Accused in lynching of man in Rajasthan still remain free
01, Nov 2015
Kavita Upadhyay
Birloka (Rajasthan), November 1, 2015
Routine disposal of cow carcasses by municipality contractor led to rumours
A tin-shed that lies tumbled over the sand in village Birloka marks the spot where 60-year-old Abdul Ghaffar Qureshi was lynched by a mob on May 30 this year. Once a meat shop, the shed was ruined, Ghaffar was beaten up and his house destroyed, on the pretext that he might, in future, sell beef at his shop.
Four months before the Dadri lynching, in the Rajasthan village of Birloka, 350 km from Jaipur, an angry mob allegedly beat Ghaffar with sticks and iron rods till a family in the neighbourhood tore through the mob to save him. Ghaffar died the following day.
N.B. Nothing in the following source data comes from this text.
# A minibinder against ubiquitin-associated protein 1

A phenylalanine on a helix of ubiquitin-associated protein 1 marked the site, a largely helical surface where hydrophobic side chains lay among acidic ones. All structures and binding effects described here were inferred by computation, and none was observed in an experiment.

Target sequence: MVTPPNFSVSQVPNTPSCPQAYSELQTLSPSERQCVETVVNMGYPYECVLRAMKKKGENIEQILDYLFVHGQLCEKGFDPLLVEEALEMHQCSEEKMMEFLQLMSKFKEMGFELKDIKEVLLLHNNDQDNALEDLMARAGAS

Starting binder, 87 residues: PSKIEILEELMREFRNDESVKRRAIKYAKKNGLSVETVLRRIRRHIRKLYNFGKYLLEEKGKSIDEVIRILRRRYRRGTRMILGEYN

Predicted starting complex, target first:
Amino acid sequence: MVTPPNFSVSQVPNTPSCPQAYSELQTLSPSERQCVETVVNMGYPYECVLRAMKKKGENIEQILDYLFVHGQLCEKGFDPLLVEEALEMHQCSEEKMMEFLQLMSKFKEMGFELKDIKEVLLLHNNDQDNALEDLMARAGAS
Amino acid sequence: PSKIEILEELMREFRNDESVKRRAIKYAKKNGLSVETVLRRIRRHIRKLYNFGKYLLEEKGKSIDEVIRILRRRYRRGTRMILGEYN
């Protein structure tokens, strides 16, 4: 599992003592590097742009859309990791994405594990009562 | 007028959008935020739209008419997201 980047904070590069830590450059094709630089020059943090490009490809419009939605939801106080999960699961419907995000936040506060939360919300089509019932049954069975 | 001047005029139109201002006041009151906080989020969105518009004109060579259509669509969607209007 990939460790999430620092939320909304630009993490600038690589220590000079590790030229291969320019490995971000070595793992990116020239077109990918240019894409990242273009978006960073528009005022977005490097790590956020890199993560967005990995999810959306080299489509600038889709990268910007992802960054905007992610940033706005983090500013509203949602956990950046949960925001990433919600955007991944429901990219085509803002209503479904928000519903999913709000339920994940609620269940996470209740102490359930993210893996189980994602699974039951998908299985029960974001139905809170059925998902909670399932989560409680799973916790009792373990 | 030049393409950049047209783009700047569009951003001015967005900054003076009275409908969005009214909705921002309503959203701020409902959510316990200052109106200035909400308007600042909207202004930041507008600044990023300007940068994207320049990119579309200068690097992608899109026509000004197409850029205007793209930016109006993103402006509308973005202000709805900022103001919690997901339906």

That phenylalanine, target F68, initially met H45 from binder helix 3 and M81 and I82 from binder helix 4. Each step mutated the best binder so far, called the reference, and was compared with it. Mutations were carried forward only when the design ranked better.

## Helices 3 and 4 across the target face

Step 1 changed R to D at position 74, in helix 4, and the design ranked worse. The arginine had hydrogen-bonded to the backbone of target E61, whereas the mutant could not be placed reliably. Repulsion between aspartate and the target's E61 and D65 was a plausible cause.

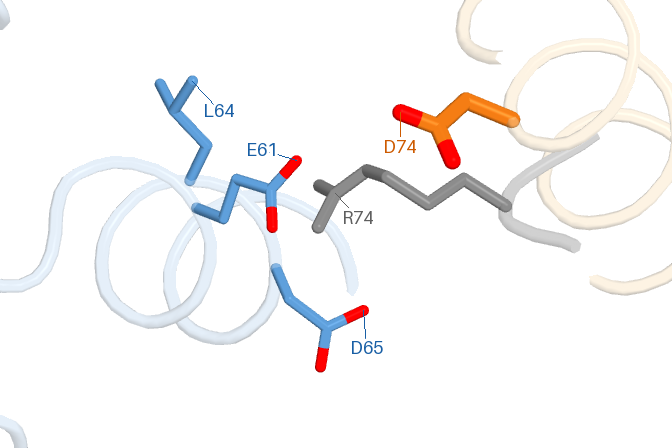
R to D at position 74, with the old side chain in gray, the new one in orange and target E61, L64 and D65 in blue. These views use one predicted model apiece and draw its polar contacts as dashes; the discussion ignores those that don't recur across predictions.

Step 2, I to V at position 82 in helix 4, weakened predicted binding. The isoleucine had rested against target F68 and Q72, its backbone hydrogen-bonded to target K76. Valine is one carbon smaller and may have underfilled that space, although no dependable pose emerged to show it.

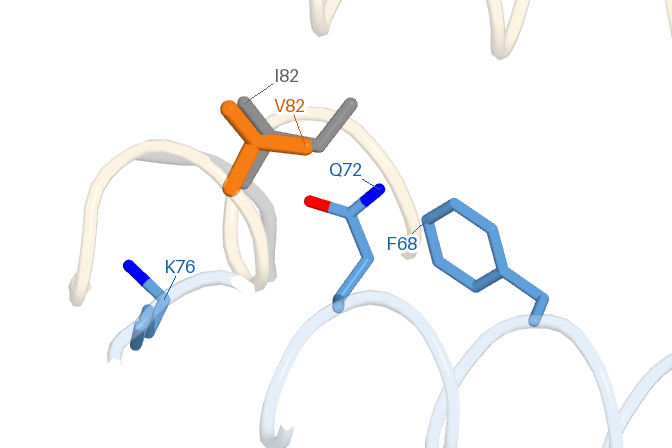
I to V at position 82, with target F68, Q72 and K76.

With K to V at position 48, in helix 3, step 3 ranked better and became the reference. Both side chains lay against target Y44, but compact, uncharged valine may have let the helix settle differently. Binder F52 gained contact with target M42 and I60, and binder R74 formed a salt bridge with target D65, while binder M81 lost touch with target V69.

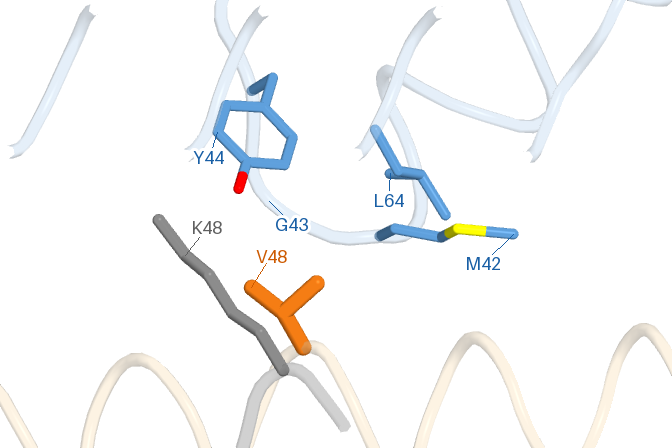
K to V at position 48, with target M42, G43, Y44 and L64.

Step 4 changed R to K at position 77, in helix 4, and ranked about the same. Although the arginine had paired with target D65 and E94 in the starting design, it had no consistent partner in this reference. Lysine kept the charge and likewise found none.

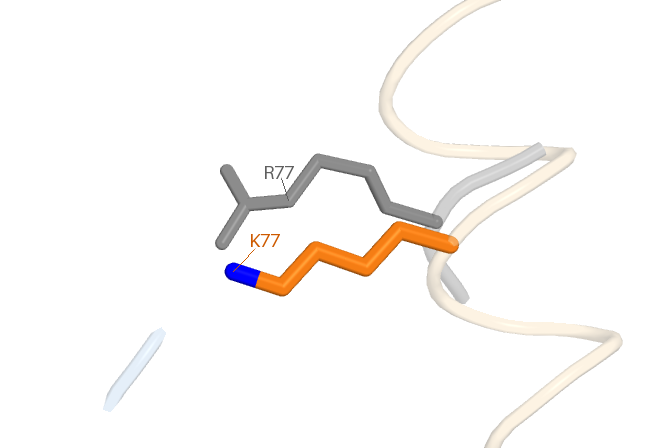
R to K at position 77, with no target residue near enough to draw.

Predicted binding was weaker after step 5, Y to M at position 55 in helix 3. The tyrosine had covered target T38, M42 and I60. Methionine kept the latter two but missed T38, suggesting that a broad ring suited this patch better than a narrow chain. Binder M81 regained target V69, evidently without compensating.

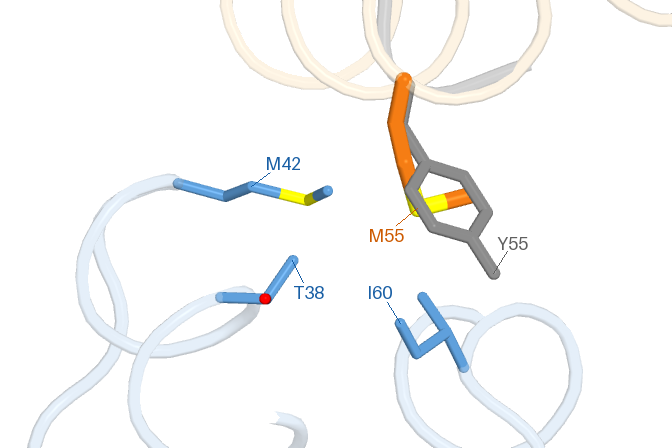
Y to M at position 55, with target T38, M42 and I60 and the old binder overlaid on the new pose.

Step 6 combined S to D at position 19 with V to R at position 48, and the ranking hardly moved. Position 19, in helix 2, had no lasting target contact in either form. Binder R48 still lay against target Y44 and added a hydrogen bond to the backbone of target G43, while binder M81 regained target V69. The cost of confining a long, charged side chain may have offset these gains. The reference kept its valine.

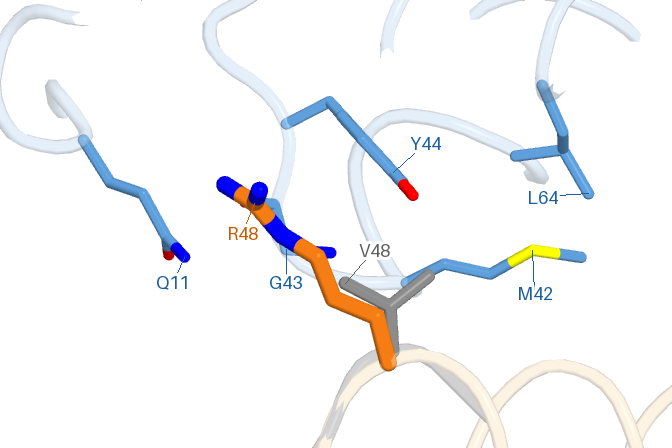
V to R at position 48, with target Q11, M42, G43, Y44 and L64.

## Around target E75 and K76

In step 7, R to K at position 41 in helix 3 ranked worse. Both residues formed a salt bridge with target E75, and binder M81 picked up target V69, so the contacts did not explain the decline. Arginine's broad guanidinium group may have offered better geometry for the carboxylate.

Thirty-five years ago Ghaffar had entered Birloka in Nagaur district’s Khinwsar tehsil as a young man from another village of Amarpura 200 km away to earn a living as a meat seller. “Few years ago Ghaffar’s meat shop was objected to by a family from another community that resided opposite his shop,” Haider (name changed), a resident of Birloka, told The Hindu.
The series of events that led to Ghaffar’s lynching began on May 30 in Kumhari village, also in Nagaur district, where carcasses of about 200 cows were strewn across a field after a municipality contractor had rented the field to dispose of a cattle carcass, as a routine municipal exercise.